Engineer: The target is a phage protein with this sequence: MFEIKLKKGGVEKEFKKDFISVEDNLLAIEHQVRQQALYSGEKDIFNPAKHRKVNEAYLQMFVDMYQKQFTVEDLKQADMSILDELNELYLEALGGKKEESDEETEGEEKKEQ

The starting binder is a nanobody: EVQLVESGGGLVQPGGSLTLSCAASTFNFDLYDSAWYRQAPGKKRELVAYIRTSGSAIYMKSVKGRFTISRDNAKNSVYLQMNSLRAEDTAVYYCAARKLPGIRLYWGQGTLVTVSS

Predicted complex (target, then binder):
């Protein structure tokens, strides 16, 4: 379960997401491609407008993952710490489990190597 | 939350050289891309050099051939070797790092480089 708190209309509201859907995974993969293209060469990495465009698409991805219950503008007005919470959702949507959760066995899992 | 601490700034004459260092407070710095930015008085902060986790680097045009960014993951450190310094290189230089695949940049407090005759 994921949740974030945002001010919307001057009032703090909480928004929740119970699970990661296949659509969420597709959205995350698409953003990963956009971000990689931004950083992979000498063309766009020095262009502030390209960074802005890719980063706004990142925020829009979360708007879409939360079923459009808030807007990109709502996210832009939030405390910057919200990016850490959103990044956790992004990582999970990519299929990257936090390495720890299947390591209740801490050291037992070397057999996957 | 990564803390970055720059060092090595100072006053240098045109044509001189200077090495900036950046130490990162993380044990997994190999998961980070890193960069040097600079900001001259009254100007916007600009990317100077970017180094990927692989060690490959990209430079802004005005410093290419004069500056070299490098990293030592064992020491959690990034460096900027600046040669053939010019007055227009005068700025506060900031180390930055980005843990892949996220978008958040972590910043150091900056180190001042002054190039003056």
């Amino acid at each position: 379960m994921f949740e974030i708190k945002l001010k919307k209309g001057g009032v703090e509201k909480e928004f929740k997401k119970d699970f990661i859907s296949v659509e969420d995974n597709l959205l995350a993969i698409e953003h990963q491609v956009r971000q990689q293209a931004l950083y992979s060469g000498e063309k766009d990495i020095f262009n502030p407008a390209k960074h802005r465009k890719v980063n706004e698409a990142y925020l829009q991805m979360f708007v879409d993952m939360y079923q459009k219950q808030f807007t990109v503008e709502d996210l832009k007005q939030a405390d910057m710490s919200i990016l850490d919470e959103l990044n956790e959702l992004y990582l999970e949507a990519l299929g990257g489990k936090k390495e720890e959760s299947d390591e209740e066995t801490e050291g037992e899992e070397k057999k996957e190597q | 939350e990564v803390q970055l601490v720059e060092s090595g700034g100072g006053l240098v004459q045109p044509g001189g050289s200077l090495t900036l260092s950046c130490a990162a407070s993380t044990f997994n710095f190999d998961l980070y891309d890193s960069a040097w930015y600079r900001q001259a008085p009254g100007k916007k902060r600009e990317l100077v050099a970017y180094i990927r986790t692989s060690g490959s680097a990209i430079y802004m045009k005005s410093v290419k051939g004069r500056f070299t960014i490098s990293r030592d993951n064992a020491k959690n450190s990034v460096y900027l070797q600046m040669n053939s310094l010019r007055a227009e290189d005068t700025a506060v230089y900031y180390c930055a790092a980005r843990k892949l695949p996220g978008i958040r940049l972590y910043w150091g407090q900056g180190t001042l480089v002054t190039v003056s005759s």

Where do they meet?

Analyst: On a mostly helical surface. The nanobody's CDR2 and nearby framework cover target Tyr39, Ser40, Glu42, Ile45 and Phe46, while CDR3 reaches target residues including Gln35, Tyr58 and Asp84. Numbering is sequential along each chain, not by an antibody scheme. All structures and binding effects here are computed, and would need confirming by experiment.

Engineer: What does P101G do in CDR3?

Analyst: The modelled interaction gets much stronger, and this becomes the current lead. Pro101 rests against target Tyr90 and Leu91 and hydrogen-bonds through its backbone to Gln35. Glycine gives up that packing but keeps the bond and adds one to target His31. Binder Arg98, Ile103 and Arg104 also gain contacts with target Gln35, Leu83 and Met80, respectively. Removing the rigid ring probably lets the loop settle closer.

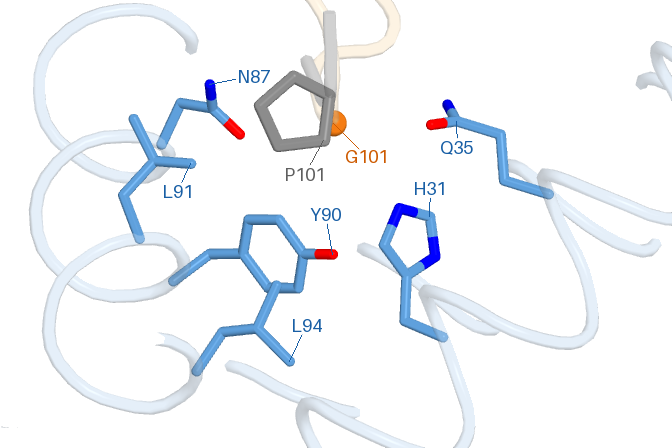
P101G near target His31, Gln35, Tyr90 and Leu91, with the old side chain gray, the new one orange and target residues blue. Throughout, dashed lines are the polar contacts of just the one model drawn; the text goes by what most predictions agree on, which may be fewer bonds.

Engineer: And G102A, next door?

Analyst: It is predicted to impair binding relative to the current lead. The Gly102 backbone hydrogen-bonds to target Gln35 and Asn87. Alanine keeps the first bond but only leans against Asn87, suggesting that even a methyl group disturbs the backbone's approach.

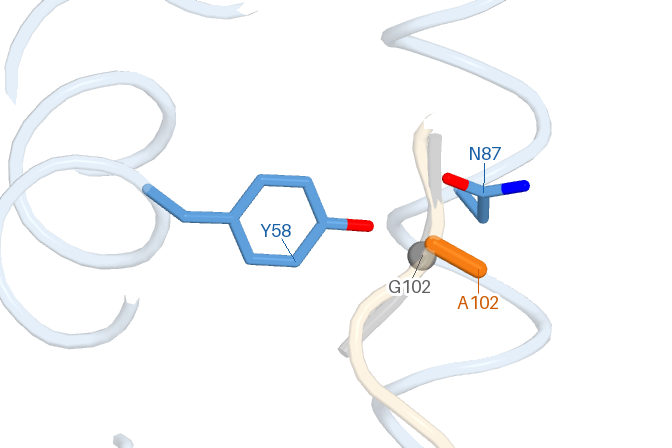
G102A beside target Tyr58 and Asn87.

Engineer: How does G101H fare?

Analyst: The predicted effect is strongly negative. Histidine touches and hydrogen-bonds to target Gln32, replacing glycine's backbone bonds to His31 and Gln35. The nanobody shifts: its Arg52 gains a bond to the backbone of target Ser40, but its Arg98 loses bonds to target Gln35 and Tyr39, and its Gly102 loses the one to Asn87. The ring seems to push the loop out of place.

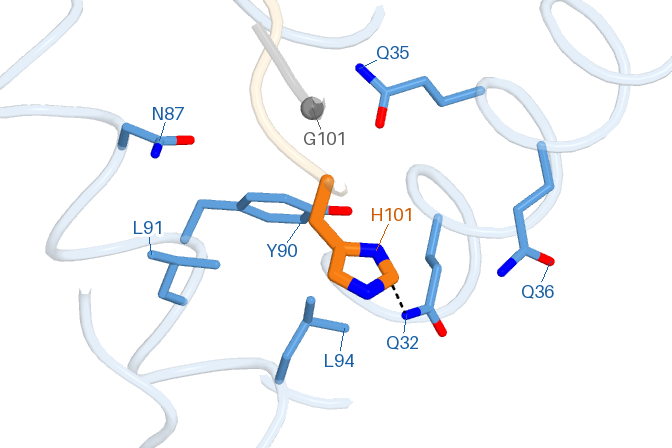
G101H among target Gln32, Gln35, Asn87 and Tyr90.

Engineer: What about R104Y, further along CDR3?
▬▬▬▬▬▬▬▬▬▬
■ WHAT THE TASK REQUIRES ■
Transcribe the listing above in full. Pictures are not part of the copy.

■ ANSWER TO THE EXERCISE ■
Engineer: The target is a phage protein with this sequence: MFEIKLKKGGVEKEFKKDFISVEDNLLAIEHQVRQQALYSGEKDIFNPAKHRKVNEAYLQMFVDMYQKQFTVEDLKQADMSILDELNELYLEALGGKKEESDEETEGEEKKEQ

The starting binder is a nanobody: EVQLVESGGGLVQPGGSLTLSCAASTFNFDLYDSAWYRQAPGKKRELVAYIRTSGSAIYMKSVKGRFTISRDNAKNSVYLQMNSLRAEDTAVYYCAARKLPGIRLYWGQGTLVTVSS

Predicted complex (target, then binder):
């Protein structure tokens, strides 16, 4: 379960997401491609407008993952710490489990190597 | 939350050289891309050099051939070797790092480089 708190209309509201859907995974993969293209060469990495465009698409991805219950503008007005919470959702949507959760066995899992 | 601490700034004459260092407070710095930015008085902060986790680097045009960014993951450190310094290189230089695949940049407090005759 994921949740974030945002001010919307001057009032703090909480928004929740119970699970990661296949659509969420597709959205995350698409953003990963956009971000990689931004950083992979000498063309766009020095262009502030390209960074802005890719980063706004990142925020829009979360708007879409939360079923459009808030807007990109709502996210832009939030405390910057919200990016850490959103990044956790992004990582999970990519299929990257936090390495720890299947390591209740801490050291037992070397057999996957 | 990564803390970055720059060092090595100072006053240098045109044509001189200077090495900036950046130490990162993380044990997994190999998961980070890193960069040097600079900001001259009254100007916007600009990317100077970017180094990927692989060690490959990209430079802004005005410093290419004069500056070299490098990293030592064992020491959690990034460096900027600046040669053939010019007055227009005068700025506060900031180390930055980005843990892949996220978008958040972590910043150091900056180190001042002054190039003056």
């Amino acid at each position: 379960m994921f949740e974030i708190k945002l001010k919307k209309g001057g009032v703090e509201k909480e928004f929740k997401k119970d699970f990661i859907s296949v659509e969420d995974n597709l959205l995350a993969i698409e953003h990963q491609v956009r971000q990689q293209a931004l950083y992979s060469g000498e063309k766009d990495i020095f262009n502030p407008a390209k960074h802005r465009k890719v980063n706004e698409a990142y925020l829009q991805m979360f708007v879409d993952m939360y079923q459009k219950q808030f807007t990109v503008e709502d996210l832009k007005q939030a405390d910057m710490s919200i990016l850490d919470e959103l990044n956790e959702l992004y990582l999970e949507a990519l299929g990257g489990k936090k390495e720890e959760s299947d390591e209740e066995t801490e050291g037992e899992e070397k057999k996957e190597q | 939350e990564v803390q970055l601490v720059e060092s090595g700034g100072g006053l240098v004459q045109p044509g001189g050289s200077l090495t900036l260092s950046c130490a990162a407070s993380t044990f997994n710095f190999d998961l980070y891309d890193s960069a040097w930015y600079r900001q001259a008085p009254g100007k916007k902060r600009e990317l100077v050099a970017y180094i990927r986790t692989s060690g490959s680097a990209i430079y802004m045009k005005s410093v290419k051939g004069r500056f070299t960014i490098s990293r030592d993951n064992a020491k959690n450190s990034v460096y900027l070797q600046m040669n053939s310094l010019r007055a227009e290189d005068t700025a506060v230089y900031y180390c930055a790092a980005r843990k892949l695949p996220g978008i958040r940049l972590y910043w150091g407090q900056g180190t001042l480089v002054t190039v003056s005759s």

Where do they meet?

Analyst: On a mostly helical surface. The nanobody's CDR2 and nearby framework cover target Tyr39, Ser40, Glu42, Ile45 and Phe46, while CDR3 reaches target residues including Gln35, Tyr58 and Asp84. Numbering is sequential along each chain, not by an antibody scheme. All structures and binding effects here are computed, and would need confirming by experiment.

Engineer: What does P101G do in CDR3?

Analyst: The modelled interaction gets much stronger, and this becomes the current lead. Pro101 rests against target Tyr90 and Leu91 and hydrogen-bonds through its backbone to Gln35. Glycine gives up that packing but keeps the bond and adds one to target His31. Binder Arg98, Ile103 and Arg104 also gain contacts with target Gln35, Leu83 and Met80, respectively. Removing the rigid ring probably lets the loop settle closer.

P101G near target His31, Gln35, Tyr90 and Leu91, with the old side chain gray, the new one orange and target residues blue. Throughout, dashed lines are the polar contacts of just the one model drawn; the text goes by what most predictions agree on, which may be fewer bonds.

Engineer: And G102A, next door?

Analyst: It is predicted to impair binding relative to the current lead. The Gly102 backbone hydrogen-bonds to target Gln35 and Asn87. Alanine keeps the first bond but only leans against Asn87, suggesting that even a methyl group disturbs the backbone's approach.

G102A beside target Tyr58 and Asn87.

Engineer: How does G101H fare?

Analyst: The predicted effect is strongly negative. Histidine touches and hydrogen-bonds to target Gln32, replacing glycine's backbone bonds to His31 and Gln35. The nanobody shifts: its Arg52 gains a bond to the backbone of target Ser40, but its Arg98 loses bonds to target Gln35 and Tyr39, and its Gly102 loses the one to Asn87. The ring seems to push the loop out of place.

G101H among target Gln32, Gln35, Asn87 and Tyr90.

Engineer: What about R104Y, further along CDR3?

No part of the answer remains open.